Per un attimo Alan si chiese se fosse il caso di parlarle della fondazione che assisteva i veterani di guerra. Di solito lui e i suoi amici preferivano tenere per sé la loro partecipazione all'iniziativa, fatta in termini del tutto volontari e senza scopo di lucro. Forse la cugina di Albert non aveva la vocazione alla filantropia che aveva sempre contraddistinto il suo defunto parente.
«Che importanza ha?» ribatté. «Non basta che il prezzo sia conveniente per voi? Dubito abbiate intenzione di stabilirvi qui.»
Forse aveva fatto un passo falso, perché la luce negli occhi di lei cambiò, e il suo sguardo adesso non prometteva niente di buono.
«Hai sentito, Jackson? Qui c'è un altro che ha un'opinione ben precisa su ciò che posso, o non posso, fare.»
Il corpulento servitore reagì con sdegno altrettanto evidente. «Ho sentito. Che vergogna!»
Alan tentò di non sorridere. «Ora mi direte che l'ultimo sciocco che ha cercato di suggerirvi cosa fare è stato strangolato e sepolto in giardino?» la prese in giro.
«No, ma mi state facendo venire la tentazione di fare così con il prossimo sciocco che verrà a importunarmi. Sapete dov'è la porta.»
«Credete davvero di liberarvi di me in questo modo?» reagì Alan. «Proprio come un'ereditiera capricciosa che ottiene sempre ciò che vuole?»

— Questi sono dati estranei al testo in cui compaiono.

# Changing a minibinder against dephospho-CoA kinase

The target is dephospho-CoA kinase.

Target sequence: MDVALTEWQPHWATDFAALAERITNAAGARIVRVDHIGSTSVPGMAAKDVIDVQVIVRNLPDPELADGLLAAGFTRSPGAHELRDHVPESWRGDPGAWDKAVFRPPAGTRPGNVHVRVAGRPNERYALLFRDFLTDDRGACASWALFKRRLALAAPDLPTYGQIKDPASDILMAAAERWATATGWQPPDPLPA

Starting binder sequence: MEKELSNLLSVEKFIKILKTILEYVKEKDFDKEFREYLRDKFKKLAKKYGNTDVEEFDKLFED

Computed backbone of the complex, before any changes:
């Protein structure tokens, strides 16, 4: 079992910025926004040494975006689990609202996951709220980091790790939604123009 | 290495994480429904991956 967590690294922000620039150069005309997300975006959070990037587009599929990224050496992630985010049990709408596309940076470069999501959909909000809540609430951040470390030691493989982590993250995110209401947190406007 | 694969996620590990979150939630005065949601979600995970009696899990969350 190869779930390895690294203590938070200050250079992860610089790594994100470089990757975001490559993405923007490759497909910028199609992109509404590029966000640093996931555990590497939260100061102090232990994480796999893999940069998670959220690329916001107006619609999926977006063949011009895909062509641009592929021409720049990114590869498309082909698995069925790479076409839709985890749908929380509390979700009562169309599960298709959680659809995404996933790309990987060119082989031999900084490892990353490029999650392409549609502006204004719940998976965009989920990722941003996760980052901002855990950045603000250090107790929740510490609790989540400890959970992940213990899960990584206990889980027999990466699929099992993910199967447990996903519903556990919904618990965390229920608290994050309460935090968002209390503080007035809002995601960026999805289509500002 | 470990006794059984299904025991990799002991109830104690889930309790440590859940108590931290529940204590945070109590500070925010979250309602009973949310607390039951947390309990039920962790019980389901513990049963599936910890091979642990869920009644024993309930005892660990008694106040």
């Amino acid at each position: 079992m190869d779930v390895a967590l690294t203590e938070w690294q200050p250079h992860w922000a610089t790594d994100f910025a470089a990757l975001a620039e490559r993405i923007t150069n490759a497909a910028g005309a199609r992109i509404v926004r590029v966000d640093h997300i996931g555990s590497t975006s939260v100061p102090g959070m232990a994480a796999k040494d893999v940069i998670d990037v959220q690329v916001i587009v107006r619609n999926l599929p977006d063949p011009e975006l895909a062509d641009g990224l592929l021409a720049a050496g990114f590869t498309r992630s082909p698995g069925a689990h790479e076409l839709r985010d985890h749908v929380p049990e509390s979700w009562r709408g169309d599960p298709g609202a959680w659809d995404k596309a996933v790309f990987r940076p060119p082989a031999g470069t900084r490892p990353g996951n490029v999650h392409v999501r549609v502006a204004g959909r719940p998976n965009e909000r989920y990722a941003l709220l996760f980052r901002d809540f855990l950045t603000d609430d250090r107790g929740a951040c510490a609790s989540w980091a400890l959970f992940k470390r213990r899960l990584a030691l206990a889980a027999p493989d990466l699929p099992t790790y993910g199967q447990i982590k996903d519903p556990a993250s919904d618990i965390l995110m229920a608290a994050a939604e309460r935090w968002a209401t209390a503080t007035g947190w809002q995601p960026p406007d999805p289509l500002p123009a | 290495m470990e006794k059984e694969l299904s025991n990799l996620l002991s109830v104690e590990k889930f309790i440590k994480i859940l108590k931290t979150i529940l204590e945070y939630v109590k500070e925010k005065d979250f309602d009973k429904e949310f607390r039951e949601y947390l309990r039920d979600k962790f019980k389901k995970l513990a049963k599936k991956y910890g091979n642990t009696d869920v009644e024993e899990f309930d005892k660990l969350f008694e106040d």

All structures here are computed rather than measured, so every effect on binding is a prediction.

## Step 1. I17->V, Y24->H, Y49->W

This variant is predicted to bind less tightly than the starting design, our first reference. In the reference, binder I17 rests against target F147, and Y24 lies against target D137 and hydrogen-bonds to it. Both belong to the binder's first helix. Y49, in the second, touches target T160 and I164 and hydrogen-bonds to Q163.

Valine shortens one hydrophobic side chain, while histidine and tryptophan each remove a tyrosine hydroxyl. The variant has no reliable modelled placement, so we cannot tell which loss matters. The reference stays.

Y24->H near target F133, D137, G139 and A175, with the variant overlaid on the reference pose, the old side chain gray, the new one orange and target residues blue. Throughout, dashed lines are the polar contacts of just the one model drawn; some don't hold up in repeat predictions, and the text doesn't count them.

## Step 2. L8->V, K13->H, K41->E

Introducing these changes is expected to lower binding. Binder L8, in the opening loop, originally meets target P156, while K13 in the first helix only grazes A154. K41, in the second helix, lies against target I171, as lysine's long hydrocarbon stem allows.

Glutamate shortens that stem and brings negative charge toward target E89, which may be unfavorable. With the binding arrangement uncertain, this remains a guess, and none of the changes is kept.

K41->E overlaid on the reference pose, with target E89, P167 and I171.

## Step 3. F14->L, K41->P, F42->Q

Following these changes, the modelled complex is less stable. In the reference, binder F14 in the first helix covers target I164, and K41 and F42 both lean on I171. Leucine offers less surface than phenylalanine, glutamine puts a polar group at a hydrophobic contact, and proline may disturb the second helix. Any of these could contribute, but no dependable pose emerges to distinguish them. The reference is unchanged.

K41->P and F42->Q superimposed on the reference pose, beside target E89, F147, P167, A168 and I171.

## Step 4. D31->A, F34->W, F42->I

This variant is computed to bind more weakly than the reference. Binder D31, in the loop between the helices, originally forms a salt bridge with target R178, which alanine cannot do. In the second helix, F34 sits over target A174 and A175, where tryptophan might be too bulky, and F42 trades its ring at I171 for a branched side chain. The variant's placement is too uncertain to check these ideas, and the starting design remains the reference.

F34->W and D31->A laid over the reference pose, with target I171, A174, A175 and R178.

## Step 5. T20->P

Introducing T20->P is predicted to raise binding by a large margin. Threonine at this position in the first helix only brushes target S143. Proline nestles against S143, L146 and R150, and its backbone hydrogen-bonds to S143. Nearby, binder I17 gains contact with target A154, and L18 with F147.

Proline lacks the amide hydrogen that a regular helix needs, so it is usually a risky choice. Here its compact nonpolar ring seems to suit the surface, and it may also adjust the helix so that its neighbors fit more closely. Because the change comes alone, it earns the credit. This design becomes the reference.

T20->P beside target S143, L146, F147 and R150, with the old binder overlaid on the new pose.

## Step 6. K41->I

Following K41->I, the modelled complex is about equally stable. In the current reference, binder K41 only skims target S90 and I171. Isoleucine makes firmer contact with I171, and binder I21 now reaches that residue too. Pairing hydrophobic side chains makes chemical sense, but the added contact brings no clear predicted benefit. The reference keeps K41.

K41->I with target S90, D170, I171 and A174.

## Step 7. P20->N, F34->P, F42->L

«Non permettetevi di offendere Miss Lily» lo ammonì il muscoloso servitore mettendogli una mano pesante su una spalla.
«Jackson, no!»
Alan fece appena in tempo a voltarsi mentre l'uomo cercava di assestargli un pugno nello stomaco. Evitò il colpo e lo restituì con forza. Era abituato a frequentare una palestra, a Londra, e a esercitarsi nella nobile arte del pugilato insieme ai suoi amici. Non disdegnava una bella rissa, in qualche taverna malfamata, oppure nei villaggi, e trovò interessante combattere con un uomo delle dimensioni di Jackson.
Non gli era mai capitato un avversario così alto e massiccio, una specie di armadio che camminava. Jackson rimase stupito e anche un po' seccato all'idea che qualcuno non avesse paura di lui. Soprattutto quando, con un ultimo pugno, Alan lo mandò a gambe all'aria sui libri sparsi sul pavimento, che attutirono la sua caduta.
«Attento! I miei libri!» strillò la sua padrona, più preoccupata per i volumi che per lui.
Jackson si rialzò grugnendo qualcosa e ricominciò a prendersela con Alan. Era abituato a vincere facilmente, o meglio a mettere in fuga gli avversari spaventati per la sua stazza. Lo metteva a disagio la facilità con cui Alan schivava agilmente i suoi colpi e riusciva a infierire su di lui.
Invece Alan si stava divertendo, ed era quasi sul punto di chiedere a Jackson una breve interruzione per togliersi la giacca e proseguire con più agio, quando la porta si aprì e un'anziana signora si stagliò sulla porta.